(Collected data entries)

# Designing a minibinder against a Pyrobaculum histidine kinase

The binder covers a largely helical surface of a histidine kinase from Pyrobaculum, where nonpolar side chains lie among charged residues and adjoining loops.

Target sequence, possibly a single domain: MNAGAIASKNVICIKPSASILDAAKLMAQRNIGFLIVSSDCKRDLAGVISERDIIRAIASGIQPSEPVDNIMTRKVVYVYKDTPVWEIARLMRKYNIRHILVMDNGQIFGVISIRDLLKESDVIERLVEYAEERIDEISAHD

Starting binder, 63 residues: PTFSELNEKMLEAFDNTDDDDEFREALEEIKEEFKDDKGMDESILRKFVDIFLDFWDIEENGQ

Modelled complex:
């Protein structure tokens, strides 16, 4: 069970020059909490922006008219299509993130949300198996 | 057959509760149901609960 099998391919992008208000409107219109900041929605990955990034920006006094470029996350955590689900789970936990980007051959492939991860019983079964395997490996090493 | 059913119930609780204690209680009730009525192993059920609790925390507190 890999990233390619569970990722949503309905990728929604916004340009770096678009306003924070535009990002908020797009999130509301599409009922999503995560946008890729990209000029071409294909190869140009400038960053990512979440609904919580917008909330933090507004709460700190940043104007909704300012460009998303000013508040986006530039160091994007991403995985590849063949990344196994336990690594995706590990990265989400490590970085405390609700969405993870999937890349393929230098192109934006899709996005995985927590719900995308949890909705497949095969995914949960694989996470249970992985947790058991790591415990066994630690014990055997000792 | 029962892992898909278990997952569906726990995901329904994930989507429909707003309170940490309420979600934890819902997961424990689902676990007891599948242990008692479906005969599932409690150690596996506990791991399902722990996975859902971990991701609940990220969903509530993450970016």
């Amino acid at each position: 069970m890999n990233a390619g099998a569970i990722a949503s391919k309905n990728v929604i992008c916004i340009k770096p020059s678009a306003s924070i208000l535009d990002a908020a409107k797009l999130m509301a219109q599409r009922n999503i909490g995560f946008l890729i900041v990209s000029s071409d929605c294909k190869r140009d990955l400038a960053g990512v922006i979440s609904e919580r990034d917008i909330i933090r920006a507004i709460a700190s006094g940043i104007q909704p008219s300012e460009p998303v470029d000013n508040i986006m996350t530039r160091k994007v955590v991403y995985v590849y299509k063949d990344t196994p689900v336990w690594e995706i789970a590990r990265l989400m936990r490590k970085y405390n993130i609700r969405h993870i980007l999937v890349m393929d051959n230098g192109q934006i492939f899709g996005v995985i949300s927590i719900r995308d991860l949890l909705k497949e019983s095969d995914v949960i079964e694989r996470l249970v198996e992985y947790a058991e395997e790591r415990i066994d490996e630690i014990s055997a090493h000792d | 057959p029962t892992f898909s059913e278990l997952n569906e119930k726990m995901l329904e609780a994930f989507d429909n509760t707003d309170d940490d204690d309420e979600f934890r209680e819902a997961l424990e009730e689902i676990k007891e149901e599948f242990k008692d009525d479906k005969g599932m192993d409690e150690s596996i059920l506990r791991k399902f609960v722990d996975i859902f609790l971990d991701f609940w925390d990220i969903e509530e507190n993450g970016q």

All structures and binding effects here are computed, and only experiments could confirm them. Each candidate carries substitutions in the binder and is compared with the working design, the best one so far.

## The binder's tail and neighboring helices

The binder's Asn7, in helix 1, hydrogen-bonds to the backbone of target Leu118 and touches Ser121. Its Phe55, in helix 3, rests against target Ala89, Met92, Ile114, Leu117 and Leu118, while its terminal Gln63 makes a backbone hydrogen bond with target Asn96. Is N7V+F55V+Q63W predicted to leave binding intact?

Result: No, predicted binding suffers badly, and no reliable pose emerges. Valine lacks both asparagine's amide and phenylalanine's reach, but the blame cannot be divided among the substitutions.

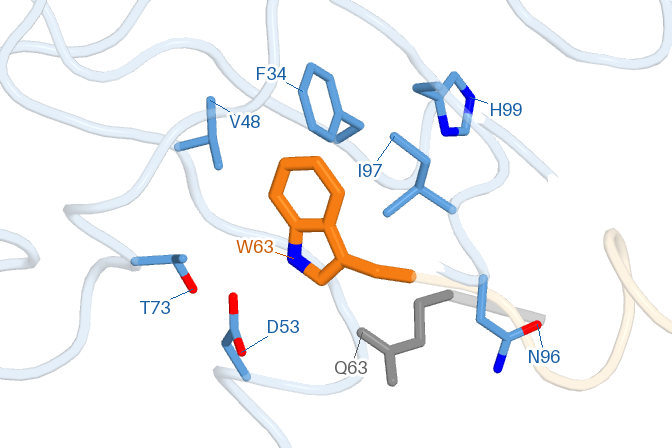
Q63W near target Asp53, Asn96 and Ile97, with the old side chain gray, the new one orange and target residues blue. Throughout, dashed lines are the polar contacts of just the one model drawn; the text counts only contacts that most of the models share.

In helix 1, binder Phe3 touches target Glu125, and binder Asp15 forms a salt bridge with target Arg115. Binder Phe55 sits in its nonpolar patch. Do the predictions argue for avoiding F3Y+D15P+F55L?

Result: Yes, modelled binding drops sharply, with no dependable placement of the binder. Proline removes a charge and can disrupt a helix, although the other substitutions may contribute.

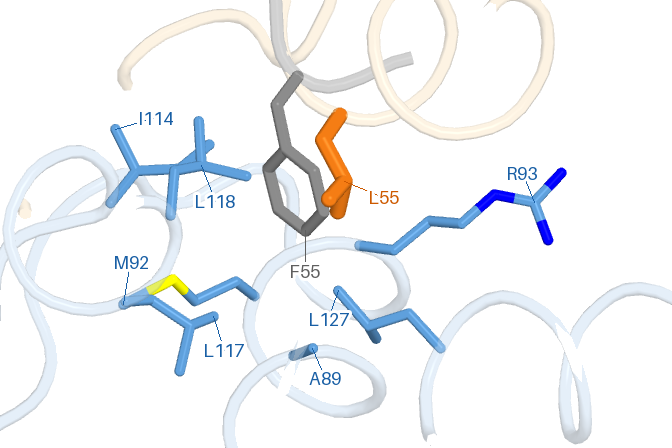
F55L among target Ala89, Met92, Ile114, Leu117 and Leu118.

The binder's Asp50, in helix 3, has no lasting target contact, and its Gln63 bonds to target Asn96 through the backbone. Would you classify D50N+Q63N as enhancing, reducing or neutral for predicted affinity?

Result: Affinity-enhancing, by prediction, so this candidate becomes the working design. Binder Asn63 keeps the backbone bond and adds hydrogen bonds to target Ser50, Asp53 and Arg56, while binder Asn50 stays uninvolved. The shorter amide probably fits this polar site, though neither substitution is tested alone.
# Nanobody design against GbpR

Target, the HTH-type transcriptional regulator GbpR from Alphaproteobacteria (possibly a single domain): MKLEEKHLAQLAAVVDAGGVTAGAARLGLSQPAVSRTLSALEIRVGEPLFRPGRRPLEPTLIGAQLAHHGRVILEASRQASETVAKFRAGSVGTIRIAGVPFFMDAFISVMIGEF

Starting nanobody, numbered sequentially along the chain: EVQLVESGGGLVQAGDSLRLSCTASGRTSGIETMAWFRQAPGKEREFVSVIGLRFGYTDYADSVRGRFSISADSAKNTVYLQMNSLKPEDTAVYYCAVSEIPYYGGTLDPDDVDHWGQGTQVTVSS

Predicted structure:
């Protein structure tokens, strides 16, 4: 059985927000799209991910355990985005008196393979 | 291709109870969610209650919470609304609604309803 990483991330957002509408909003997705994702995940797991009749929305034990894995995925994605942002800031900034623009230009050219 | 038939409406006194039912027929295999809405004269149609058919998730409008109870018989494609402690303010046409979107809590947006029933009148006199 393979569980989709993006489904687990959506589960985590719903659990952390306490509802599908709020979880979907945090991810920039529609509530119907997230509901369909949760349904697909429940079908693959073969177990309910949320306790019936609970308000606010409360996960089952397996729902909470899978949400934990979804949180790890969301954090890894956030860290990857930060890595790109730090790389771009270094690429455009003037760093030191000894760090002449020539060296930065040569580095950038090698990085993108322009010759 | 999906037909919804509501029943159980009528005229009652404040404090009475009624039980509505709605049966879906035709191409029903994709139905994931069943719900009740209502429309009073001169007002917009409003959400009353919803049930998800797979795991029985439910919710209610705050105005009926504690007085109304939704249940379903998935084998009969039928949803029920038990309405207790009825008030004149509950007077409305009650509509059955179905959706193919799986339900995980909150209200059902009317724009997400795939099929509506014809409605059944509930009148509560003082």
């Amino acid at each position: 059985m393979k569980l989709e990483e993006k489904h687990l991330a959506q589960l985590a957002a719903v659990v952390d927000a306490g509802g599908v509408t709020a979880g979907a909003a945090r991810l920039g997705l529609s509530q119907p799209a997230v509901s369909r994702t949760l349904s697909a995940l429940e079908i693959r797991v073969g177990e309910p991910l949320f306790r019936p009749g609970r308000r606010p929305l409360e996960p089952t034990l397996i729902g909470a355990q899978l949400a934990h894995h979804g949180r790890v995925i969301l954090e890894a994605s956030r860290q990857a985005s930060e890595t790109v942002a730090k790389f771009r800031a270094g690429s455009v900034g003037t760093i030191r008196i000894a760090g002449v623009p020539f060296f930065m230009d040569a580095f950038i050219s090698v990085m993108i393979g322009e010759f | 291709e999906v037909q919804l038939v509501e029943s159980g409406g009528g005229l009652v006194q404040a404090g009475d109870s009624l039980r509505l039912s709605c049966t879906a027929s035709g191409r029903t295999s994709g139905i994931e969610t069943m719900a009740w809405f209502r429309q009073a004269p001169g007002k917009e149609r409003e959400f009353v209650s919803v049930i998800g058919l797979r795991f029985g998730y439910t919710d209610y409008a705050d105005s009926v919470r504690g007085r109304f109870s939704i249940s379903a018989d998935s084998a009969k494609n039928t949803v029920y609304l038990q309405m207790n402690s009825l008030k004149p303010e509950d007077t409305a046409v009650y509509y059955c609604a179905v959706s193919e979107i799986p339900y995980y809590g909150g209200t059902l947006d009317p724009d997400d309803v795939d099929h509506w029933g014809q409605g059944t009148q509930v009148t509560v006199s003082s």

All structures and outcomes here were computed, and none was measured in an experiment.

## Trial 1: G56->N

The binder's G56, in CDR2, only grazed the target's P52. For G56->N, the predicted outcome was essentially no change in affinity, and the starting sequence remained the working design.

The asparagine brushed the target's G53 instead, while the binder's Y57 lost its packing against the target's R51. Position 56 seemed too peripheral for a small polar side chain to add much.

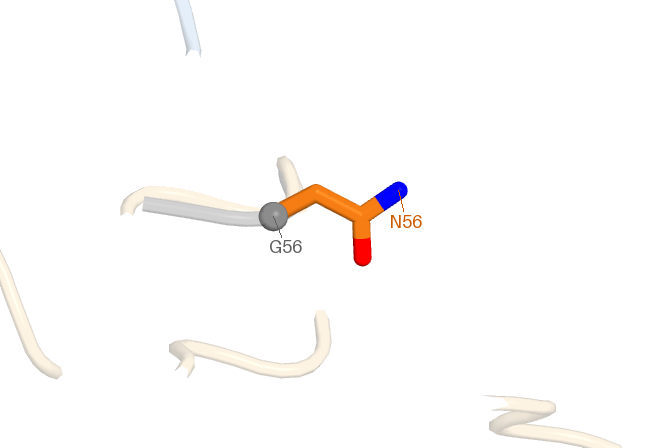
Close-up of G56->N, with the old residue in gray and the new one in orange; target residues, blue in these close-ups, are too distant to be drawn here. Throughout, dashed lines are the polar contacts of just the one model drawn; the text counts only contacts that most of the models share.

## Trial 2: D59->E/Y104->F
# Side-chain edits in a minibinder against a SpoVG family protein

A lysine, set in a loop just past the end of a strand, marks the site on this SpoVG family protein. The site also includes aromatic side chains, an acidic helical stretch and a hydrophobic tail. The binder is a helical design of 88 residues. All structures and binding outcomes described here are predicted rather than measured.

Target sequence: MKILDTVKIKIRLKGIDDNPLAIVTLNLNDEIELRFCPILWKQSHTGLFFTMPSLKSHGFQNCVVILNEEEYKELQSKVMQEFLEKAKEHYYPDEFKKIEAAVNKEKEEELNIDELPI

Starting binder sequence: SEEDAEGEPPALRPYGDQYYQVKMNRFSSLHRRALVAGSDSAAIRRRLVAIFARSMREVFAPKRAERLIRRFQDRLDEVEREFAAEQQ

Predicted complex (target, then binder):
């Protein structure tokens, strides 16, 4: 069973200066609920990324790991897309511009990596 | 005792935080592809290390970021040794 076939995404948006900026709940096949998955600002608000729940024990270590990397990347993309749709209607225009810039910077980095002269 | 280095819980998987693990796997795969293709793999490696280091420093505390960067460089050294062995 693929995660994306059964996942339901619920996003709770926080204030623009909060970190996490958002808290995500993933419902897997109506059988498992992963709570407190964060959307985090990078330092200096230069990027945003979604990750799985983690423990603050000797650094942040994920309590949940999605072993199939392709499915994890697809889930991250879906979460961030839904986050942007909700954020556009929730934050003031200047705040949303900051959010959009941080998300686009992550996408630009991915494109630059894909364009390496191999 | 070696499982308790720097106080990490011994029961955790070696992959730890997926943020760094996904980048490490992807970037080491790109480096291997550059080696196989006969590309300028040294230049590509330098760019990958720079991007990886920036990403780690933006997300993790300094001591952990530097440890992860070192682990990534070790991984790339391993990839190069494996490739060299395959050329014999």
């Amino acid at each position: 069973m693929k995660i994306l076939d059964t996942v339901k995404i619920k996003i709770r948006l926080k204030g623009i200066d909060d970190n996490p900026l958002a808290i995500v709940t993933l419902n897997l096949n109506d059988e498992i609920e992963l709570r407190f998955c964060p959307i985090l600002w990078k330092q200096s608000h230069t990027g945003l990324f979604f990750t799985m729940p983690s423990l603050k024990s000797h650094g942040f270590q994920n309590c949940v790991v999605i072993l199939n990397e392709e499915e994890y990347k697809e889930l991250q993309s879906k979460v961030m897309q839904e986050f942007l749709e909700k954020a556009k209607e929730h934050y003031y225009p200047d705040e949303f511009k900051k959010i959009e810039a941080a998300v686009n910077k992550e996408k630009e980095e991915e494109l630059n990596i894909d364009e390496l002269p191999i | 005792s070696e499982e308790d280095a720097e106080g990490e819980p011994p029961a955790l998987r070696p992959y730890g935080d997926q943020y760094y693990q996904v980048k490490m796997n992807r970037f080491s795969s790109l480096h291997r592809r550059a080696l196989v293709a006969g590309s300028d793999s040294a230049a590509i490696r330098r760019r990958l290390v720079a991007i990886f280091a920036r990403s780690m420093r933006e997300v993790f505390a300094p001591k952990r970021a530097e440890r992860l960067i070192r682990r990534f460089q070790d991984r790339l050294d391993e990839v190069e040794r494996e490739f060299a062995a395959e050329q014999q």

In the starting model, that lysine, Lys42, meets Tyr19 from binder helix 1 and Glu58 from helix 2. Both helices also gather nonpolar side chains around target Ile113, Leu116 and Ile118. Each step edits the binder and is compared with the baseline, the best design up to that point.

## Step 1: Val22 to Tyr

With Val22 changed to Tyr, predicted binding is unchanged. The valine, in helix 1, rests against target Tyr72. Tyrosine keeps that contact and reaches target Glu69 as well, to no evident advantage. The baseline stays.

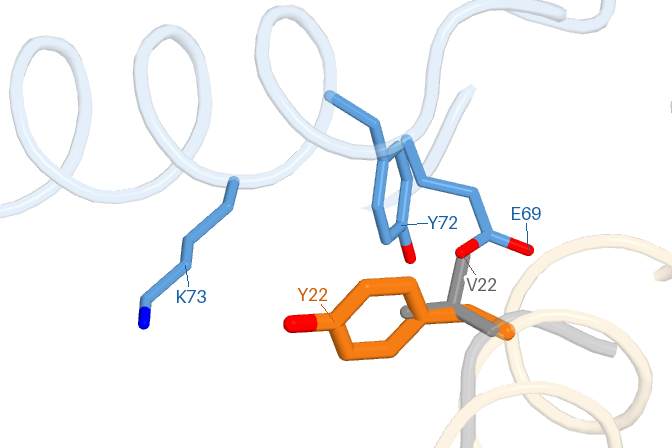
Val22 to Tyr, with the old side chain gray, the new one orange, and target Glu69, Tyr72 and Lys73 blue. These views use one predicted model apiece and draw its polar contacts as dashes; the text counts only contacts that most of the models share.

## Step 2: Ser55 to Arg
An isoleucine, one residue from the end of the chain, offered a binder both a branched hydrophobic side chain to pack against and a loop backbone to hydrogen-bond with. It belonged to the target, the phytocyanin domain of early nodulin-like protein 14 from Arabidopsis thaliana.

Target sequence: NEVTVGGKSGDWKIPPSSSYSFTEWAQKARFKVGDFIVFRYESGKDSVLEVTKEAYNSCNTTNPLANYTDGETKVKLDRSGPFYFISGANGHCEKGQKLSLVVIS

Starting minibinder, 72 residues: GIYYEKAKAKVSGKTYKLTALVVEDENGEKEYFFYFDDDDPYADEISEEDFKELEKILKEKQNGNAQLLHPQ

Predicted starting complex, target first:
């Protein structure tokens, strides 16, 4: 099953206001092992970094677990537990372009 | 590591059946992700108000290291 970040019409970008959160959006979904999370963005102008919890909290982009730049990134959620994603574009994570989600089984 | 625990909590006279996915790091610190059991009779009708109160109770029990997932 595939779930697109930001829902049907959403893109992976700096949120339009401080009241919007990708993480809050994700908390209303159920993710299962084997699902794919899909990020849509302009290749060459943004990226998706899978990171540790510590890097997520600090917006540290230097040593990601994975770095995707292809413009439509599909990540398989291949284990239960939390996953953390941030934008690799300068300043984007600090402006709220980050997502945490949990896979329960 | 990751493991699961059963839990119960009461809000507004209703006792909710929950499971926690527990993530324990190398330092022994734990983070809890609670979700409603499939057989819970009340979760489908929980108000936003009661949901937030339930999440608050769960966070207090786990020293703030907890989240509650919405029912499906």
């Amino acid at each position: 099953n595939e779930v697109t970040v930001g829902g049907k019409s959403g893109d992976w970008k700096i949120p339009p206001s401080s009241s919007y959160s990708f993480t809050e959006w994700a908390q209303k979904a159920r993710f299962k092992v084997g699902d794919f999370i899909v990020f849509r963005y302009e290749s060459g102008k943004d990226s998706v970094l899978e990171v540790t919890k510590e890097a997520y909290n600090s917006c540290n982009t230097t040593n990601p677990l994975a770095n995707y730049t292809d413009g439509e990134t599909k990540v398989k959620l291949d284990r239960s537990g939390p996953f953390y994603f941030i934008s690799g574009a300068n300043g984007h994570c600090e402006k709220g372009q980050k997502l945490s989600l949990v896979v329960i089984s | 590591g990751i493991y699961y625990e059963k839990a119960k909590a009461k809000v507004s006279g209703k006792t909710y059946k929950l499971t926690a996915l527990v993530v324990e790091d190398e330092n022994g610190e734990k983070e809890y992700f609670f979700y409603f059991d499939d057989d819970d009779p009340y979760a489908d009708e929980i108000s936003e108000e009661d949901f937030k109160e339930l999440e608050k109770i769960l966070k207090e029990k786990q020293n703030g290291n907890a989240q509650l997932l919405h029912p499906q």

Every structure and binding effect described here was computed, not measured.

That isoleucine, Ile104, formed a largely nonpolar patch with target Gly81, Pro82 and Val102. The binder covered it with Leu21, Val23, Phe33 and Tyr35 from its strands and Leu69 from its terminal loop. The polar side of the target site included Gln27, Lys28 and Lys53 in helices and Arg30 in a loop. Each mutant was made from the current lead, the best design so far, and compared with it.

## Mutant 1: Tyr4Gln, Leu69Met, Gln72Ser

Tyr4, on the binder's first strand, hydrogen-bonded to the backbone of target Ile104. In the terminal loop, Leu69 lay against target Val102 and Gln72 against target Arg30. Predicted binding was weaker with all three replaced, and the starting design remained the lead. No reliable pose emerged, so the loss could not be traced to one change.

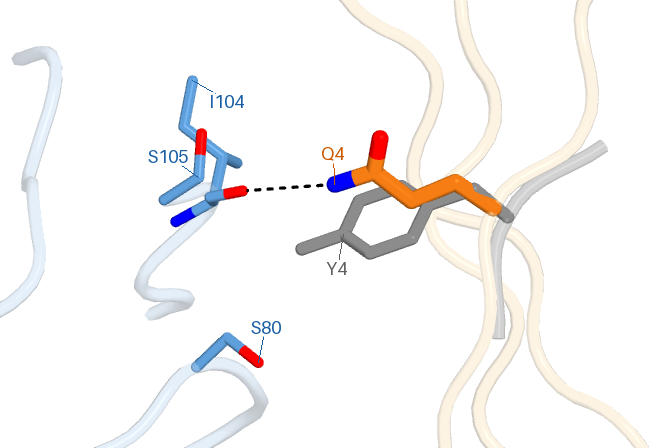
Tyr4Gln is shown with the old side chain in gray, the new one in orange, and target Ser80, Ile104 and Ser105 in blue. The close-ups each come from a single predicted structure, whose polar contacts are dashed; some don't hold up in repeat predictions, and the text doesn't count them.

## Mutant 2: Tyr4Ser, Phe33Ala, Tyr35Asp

WHAT TO DO:
Look through the data above. Each line containing the word "family" needs to be copied.

PROBLEM SOLUTION:
# Side-chain edits in a minibinder against a SpoVG family protein
A lysine, set in a loop just past the end of a strand, marks the site on this SpoVG family protein. The site also includes aromatic side chains, an acidic helical stretch and a hydrophobic tail. The binder is a helical design of 88 residues. All structures and binding outcomes described here are predicted rather than measured.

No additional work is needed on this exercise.